Homecare Coding Concerning Primary Diagnoses
Posted on Monday, March 13, 2017 10:28 PM
There is a huge discussion going on in homecare coding concerning primary diagnoses. Differing choices or using symptom codes for a primary diagnosis is currently frowned upon. There is ICD-10 coding guidance that supports these choices in certain cases. Symptoms can be used as a primary diagnosis when no definitive diagnosis is available.
Even though many agencies refuse to use a symptom code as primary, the coding guidance supports the practice as long as the cause of the symptom is unknown or not stated. There can be contradictory opinions about the choice for primary diagnosis when more than one diagnosis meets the criteria without creating a coding error in certain cases.
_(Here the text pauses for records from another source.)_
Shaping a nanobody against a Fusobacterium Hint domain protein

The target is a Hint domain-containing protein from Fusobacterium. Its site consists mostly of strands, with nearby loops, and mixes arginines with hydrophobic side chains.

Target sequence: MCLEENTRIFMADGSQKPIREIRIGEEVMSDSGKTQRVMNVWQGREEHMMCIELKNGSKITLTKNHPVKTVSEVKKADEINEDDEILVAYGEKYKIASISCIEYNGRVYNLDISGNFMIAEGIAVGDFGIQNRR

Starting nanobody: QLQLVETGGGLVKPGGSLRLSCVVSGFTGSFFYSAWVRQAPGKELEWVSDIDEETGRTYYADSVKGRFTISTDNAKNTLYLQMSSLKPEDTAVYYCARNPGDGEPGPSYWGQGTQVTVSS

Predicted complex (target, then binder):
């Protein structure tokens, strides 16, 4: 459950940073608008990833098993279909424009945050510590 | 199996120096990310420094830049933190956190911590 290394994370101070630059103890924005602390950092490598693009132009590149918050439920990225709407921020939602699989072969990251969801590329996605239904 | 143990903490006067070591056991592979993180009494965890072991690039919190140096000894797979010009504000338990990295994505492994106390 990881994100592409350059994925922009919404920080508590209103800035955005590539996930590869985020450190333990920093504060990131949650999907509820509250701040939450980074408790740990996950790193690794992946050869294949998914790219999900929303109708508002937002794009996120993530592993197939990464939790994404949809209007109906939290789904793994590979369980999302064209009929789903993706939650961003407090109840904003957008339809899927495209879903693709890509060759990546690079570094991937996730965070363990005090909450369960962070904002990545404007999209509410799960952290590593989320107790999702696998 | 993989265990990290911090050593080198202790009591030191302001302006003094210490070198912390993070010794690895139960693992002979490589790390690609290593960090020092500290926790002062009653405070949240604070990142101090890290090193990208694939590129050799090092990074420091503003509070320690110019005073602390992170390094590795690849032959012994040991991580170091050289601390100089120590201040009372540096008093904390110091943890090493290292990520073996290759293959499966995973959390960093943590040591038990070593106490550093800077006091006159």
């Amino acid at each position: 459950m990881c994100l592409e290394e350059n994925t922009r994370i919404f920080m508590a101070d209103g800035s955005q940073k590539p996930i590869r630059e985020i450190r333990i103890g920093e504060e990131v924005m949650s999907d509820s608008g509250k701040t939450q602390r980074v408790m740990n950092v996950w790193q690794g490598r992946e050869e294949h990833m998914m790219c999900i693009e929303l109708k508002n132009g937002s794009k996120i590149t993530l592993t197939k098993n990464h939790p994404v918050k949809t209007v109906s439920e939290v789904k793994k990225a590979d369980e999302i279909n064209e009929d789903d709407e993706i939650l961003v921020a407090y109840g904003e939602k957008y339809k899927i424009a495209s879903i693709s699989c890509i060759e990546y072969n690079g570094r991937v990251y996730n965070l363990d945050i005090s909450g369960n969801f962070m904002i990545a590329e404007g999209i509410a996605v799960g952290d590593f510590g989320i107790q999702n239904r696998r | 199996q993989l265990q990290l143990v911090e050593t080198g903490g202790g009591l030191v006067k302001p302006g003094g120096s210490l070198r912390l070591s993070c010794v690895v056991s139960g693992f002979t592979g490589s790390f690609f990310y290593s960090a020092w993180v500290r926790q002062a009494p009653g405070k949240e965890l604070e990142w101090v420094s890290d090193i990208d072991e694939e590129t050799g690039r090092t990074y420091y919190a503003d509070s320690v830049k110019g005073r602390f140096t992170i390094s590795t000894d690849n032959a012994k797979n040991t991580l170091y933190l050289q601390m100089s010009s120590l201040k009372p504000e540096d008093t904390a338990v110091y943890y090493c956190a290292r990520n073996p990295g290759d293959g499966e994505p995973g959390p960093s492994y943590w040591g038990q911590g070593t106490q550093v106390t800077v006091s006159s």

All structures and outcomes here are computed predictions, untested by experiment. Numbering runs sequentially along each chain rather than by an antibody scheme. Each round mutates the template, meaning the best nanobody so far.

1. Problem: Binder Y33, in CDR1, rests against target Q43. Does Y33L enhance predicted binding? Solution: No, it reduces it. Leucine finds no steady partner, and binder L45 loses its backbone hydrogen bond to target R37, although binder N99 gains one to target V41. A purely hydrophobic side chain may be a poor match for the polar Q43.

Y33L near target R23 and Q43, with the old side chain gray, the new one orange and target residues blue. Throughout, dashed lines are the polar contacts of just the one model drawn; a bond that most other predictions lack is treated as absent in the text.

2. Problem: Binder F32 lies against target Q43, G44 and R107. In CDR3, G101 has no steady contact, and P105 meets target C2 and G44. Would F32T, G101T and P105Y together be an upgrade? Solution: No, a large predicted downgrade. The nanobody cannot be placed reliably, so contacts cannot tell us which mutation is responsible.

The 2017 official coding guidance supporting these coding options is stated below:
A. Codes for symptoms, signs and ill-defined conditions from Chapter 18 are not to be used as principal diagnosis when a related definitive diagnosis has been established (if no definitive diagnosis is present-code the symptom).
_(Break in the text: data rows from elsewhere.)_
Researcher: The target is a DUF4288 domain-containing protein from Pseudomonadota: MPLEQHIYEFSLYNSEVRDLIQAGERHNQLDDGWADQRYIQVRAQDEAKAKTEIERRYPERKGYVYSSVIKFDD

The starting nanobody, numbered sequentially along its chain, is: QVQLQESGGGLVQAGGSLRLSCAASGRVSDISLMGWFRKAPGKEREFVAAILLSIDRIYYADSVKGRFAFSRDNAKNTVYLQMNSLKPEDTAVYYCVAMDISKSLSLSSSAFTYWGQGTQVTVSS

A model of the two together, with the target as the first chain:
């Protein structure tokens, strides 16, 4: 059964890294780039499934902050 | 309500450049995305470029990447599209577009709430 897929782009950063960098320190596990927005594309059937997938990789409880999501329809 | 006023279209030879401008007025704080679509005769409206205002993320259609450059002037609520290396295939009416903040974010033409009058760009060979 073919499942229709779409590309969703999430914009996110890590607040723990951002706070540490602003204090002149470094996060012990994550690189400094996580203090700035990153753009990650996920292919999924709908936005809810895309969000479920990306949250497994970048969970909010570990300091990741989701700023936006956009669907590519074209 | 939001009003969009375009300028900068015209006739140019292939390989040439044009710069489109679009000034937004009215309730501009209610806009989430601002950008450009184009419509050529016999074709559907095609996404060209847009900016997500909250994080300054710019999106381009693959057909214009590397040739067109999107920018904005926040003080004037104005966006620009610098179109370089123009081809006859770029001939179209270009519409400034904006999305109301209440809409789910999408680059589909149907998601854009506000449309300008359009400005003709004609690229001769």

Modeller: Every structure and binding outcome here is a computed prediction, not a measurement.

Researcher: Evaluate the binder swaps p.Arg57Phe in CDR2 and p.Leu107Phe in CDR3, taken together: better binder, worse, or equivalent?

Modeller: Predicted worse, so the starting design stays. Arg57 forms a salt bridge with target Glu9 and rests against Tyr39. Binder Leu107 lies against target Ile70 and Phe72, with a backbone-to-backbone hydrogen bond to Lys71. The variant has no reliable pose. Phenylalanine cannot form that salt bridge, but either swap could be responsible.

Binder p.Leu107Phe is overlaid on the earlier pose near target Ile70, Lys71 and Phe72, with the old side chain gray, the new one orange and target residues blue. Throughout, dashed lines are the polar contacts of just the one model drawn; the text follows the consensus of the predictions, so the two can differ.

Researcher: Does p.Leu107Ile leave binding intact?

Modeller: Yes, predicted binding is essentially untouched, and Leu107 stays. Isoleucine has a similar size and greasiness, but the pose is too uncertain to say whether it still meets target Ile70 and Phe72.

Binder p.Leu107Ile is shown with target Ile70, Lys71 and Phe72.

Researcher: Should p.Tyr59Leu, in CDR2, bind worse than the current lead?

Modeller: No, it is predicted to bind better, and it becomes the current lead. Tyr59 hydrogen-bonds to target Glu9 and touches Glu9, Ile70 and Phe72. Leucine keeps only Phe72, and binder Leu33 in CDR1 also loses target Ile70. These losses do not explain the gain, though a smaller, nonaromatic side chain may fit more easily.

B. Two or more interrelated conditions – each potentially meeting the definition for principal diagnosis. When there are two or more interrelated conditions potentially meeting the definition of principal diagnosis, either condition may be sequenced first, unless the circumstances of the admission, the therapy provided, the Tabular List, or the Alphabetic Index indicate otherwise.
C. Two or more diagnoses that equally meet the definition for principal diagnosis. In the unusual instance when two or more diagnoses equally meet the criteria for principal diagnosis as determined by the circumstances of admission, diagnostic workup and/or therapy provided, and the Alphabetic Index, Tabular List, or another coding guideline does not provide sequencing direction, any one of the diagnoses may be sequenced first.
Make every attempt to obtain the cause of symptoms to avoid using these as a primary diagnosis. Keep in mind that the choice for primary diagnosis may differ when more than one diagnosis meets the criteria as primary – only if there is no mandatory sequencing applied in those cases.